→ Stored data
[Start of section]

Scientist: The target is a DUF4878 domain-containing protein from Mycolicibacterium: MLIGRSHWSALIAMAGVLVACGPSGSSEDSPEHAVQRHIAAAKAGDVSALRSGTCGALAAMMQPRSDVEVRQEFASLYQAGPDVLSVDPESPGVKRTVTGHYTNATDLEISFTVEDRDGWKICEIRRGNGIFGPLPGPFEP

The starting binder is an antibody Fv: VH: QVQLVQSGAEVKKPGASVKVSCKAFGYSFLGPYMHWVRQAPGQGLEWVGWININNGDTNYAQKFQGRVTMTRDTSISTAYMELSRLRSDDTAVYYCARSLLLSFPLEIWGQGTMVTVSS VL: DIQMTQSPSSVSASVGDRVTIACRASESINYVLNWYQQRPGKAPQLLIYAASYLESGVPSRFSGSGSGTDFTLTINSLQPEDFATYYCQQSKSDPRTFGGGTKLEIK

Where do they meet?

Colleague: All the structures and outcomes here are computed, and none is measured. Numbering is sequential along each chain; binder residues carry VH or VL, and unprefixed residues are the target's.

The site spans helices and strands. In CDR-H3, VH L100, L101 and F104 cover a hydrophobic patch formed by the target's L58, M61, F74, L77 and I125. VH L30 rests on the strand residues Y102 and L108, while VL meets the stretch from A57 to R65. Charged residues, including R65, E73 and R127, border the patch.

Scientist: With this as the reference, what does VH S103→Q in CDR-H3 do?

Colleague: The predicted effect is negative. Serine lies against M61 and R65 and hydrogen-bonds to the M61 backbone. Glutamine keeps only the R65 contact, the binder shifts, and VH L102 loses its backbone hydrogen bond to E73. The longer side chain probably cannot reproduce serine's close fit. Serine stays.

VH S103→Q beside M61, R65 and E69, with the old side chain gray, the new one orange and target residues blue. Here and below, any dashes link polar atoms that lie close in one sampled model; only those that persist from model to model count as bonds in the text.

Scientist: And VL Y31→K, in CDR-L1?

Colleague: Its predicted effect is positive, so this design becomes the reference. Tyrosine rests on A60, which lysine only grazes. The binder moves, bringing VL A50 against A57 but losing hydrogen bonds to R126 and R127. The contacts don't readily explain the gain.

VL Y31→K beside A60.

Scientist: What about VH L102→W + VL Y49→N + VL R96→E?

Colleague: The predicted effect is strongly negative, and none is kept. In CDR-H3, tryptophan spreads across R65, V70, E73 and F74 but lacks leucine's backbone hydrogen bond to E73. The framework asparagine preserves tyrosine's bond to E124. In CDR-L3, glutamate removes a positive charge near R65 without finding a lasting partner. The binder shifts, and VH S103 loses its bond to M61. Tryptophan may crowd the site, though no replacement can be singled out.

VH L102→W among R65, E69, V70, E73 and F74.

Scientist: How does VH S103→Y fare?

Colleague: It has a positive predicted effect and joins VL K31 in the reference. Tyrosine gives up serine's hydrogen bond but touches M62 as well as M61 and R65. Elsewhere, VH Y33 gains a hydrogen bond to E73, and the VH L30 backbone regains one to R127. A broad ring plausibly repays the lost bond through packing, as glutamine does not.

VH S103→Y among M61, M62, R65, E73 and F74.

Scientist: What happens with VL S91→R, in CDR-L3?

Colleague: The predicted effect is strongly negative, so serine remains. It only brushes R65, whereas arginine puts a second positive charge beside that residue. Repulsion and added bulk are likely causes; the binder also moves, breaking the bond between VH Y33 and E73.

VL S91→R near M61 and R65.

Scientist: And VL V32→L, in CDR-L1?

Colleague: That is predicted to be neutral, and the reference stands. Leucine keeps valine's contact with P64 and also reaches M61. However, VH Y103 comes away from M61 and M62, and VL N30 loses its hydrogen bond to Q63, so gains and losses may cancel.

[End of section]

→ WHAT YOU SHOULD DO
With nothing left out, transcribe the records above exactly.

→ TASK SOLUTION
Scientist: The target is a DUF4878 domain-containing protein from Mycolicibacterium: MLIGRSHWSALIAMAGVLVACGPSGSSEDSPEHAVQRHIAAAKAGDVSALRSGTCGALAAMMQPRSDVEVRQEFASLYQAGPDVLSVDPESPGVKRTVTGHYTNATDLEISFTVEDRDGWKICEIRRGNGIFGPLPGPFEP

The starting binder is an antibody Fv: VH: QVQLVQSGAEVKKPGASVKVSCKAFGYSFLGPYMHWVRQAPGQGLEWVGWININNGDTNYAQKFQGRVTMTRDTSISTAYMELSRLRSDDTAVYYCARSLLLSFPLEIWGQGTMVTVSS VL: DIQMTQSPSSVSASVGDRVTIACRASESINYVLNWYQQRPGKAPQLLIYAASYLESGVPSRFSGSGSGTDFTLTINSLQPEDFATYYCQQSKSDPRTFGGGTKLEIK

Where do they meet?

Colleague: All the structures and outcomes here are computed, and none is measured. Numbering is sequential along each chain; binder residues carry VH or VL, and unprefixed residues are the target's.

The site spans helices and strands. In CDR-H3, VH L100, L101 and F104 cover a hydrophobic patch formed by the target's L58, M61, F74, L77 and I125. VH L30 rests on the strand residues Y102 and L108, while VL meets the stretch from A57 to R65. Charged residues, including R65, E73 and R127, border the patch.

Scientist: With this as the reference, what does VH S103→Q in CDR-H3 do?

Colleague: The predicted effect is negative. Serine lies against M61 and R65 and hydrogen-bonds to the M61 backbone. Glutamine keeps only the R65 contact, the binder shifts, and VH L102 loses its backbone hydrogen bond to E73. The longer side chain probably cannot reproduce serine's close fit. Serine stays.

VH S103→Q beside M61, R65 and E69, with the old side chain gray, the new one orange and target residues blue. Here and below, any dashes link polar atoms that lie close in one sampled model; only those that persist from model to model count as bonds in the text.

Scientist: And VL Y31→K, in CDR-L1?

Colleague: Its predicted effect is positive, so this design becomes the reference. Tyrosine rests on A60, which lysine only grazes. The binder moves, bringing VL A50 against A57 but losing hydrogen bonds to R126 and R127. The contacts don't readily explain the gain.

VL Y31→K beside A60.

Scientist: What about VH L102→W + VL Y49→N + VL R96→E?

Colleague: The predicted effect is strongly negative, and none is kept. In CDR-H3, tryptophan spreads across R65, V70, E73 and F74 but lacks leucine's backbone hydrogen bond to E73. The framework asparagine preserves tyrosine's bond to E124. In CDR-L3, glutamate removes a positive charge near R65 without finding a lasting partner. The binder shifts, and VH S103 loses its bond to M61. Tryptophan may crowd the site, though no replacement can be singled out.

VH L102→W among R65, E69, V70, E73 and F74.

Scientist: How does VH S103→Y fare?

Colleague: It has a positive predicted effect and joins VL K31 in the reference. Tyrosine gives up serine's hydrogen bond but touches M62 as well as M61 and R65. Elsewhere, VH Y33 gains a hydrogen bond to E73, and the VH L30 backbone regains one to R127. A broad ring plausibly repays the lost bond through packing, as glutamine does not.

VH S103→Y among M61, M62, R65, E73 and F74.

Scientist: What happens with VL S91→R, in CDR-L3?

Colleague: The predicted effect is strongly negative, so serine remains. It only brushes R65, whereas arginine puts a second positive charge beside that residue. Repulsion and added bulk are likely causes; the binder also moves, breaking the bond between VH Y33 and E73.

VL S91→R near M61 and R65.

Scientist: And VL V32→L, in CDR-L1?

Colleague: That is predicted to be neutral, and the reference stands. Leucine keeps valine's contact with P64 and also reaches M61. However, VH Y103 comes away from M61 and M62, and VL N30 loses its hydrogen bond to Q63, so gains and losses may cancel.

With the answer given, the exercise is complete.